## THE DATA:
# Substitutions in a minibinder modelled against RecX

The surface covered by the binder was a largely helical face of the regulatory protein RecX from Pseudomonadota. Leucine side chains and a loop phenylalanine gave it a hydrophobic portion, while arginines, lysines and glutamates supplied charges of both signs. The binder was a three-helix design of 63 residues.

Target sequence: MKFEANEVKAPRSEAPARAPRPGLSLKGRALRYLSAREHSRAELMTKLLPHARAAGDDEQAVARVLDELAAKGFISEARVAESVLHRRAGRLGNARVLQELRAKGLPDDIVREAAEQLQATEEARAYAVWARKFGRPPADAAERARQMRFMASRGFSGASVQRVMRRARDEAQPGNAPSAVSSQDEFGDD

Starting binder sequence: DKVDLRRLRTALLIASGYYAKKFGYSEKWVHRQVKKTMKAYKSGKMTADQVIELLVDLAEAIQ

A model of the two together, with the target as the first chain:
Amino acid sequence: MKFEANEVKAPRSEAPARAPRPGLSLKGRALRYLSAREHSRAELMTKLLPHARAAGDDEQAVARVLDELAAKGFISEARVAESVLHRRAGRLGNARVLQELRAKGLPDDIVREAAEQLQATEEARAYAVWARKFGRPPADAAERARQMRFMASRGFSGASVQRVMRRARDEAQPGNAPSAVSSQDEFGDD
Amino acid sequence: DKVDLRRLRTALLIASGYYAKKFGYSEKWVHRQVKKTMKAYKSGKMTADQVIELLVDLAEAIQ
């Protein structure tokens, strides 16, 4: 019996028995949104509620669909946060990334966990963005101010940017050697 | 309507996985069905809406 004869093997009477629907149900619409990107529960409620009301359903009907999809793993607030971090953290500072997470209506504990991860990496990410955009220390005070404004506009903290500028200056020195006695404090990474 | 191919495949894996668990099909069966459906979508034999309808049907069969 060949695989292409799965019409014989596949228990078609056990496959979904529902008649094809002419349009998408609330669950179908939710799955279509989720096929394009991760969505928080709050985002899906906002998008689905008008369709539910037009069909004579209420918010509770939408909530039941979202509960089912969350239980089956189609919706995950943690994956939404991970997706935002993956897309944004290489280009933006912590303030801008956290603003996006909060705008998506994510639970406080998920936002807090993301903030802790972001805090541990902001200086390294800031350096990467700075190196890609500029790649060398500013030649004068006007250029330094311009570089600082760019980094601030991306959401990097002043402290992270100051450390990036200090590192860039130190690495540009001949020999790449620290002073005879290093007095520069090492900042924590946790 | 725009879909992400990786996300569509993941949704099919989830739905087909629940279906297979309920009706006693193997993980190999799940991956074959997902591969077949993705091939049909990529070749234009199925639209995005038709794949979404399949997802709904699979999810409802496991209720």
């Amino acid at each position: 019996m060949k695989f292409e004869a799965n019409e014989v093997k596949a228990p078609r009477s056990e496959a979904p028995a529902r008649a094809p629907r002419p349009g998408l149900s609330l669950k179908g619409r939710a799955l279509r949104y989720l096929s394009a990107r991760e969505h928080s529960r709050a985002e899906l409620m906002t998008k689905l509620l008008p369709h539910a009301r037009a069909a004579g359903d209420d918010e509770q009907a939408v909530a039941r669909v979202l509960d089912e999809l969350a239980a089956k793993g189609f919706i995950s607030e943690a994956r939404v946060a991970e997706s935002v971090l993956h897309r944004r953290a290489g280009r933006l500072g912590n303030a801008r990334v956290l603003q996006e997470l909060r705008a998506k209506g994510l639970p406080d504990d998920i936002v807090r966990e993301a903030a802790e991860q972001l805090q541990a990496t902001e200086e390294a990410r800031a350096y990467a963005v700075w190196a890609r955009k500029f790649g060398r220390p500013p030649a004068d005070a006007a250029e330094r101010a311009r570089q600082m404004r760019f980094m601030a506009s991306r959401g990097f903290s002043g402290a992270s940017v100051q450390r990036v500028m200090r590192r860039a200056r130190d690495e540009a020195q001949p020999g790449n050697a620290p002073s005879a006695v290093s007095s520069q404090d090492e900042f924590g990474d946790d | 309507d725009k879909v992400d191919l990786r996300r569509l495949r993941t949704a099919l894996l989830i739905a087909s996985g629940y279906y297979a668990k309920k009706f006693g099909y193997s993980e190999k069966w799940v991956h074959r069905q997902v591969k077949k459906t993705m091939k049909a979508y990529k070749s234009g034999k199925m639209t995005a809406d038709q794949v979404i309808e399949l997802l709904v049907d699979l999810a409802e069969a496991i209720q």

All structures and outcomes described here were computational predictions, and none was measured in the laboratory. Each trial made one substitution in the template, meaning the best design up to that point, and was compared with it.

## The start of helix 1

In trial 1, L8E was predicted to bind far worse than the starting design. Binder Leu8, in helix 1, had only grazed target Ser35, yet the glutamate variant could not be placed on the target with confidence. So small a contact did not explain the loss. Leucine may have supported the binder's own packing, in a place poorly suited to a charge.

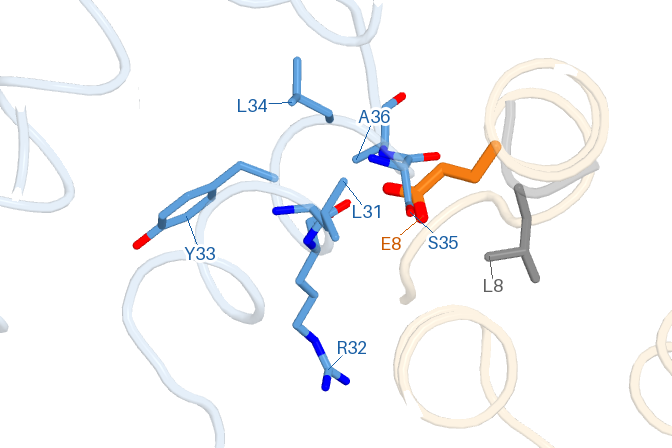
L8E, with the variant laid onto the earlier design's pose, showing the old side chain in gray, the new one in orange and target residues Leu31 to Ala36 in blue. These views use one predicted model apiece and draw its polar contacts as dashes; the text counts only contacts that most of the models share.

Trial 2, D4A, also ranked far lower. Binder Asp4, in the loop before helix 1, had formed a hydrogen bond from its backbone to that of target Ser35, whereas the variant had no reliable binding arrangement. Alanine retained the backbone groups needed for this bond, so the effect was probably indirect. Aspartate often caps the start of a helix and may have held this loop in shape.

## EXERCISE OBJECTIVE:
Gather each line in the data that holds the string "DKVDLRRLRTALLIASGYYAKKFGYSEKWVHRQVKKTMKAYKSGKMTADQVIELLVDLAEAIQ".

## ANSWER SECTION:
Starting binder sequence: DKVDLRRLRTALLIASGYYAKKFGYSEKWVHRQVKKTMKAYKSGKMTADQVIELLVDLAEAIQ
Amino acid sequence: DKVDLRRLRTALLIASGYYAKKFGYSEKWVHRQVKKTMKAYKSGKMTADQVIELLVDLAEAIQ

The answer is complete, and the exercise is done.